[Collected data entries]

* * *

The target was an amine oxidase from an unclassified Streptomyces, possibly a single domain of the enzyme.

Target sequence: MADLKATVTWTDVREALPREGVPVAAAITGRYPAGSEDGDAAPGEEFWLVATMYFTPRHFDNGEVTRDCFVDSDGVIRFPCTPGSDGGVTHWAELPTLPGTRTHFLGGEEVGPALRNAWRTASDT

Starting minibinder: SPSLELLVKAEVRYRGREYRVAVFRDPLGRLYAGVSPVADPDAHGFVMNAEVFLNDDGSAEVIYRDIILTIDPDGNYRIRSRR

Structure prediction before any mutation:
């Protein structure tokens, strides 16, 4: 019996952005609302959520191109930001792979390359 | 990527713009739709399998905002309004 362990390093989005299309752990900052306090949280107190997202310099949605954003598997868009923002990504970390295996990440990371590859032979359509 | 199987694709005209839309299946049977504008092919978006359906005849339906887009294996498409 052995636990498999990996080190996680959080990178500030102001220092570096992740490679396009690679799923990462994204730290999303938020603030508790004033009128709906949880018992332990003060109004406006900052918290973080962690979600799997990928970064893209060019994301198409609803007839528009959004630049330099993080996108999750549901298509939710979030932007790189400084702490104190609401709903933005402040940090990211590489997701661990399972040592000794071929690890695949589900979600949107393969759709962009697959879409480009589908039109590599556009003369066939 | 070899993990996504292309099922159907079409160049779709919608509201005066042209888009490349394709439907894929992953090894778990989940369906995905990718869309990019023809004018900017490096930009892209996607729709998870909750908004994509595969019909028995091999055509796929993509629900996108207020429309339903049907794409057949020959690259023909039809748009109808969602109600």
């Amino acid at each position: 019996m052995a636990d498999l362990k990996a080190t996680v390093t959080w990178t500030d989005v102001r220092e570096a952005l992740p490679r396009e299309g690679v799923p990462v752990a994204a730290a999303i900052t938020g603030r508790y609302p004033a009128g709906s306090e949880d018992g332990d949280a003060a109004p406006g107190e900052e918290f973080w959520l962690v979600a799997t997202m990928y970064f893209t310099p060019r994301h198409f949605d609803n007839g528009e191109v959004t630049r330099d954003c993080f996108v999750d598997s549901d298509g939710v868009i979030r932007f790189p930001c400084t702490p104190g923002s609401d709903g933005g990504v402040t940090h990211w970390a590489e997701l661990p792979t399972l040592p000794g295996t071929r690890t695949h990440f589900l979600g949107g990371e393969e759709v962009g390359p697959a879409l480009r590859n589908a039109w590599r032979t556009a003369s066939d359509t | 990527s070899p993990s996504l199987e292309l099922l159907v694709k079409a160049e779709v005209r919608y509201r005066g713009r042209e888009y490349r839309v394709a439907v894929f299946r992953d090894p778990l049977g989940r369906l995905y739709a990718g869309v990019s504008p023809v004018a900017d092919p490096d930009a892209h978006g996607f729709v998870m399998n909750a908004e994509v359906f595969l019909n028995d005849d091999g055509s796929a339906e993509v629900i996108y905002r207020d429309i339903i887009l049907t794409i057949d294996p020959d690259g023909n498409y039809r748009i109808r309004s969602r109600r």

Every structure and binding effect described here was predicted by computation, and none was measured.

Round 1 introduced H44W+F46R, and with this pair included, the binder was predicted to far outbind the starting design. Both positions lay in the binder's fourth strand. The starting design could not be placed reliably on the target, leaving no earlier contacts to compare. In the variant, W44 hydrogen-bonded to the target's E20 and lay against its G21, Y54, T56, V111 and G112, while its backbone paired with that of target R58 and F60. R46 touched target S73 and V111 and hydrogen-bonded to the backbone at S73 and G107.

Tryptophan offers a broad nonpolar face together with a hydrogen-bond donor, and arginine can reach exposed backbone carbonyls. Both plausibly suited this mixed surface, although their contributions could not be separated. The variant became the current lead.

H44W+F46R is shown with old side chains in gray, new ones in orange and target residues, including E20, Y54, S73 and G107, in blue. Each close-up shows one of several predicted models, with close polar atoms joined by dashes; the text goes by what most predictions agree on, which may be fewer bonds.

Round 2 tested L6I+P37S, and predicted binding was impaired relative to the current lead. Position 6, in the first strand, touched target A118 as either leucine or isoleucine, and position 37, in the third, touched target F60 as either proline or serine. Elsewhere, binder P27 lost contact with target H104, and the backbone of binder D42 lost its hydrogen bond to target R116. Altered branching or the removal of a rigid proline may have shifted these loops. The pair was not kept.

* * *

- [What you are asked to do] Some lines above may hold the word "binding"; say how many do, giving nothing besides the number.

- [The answer] 2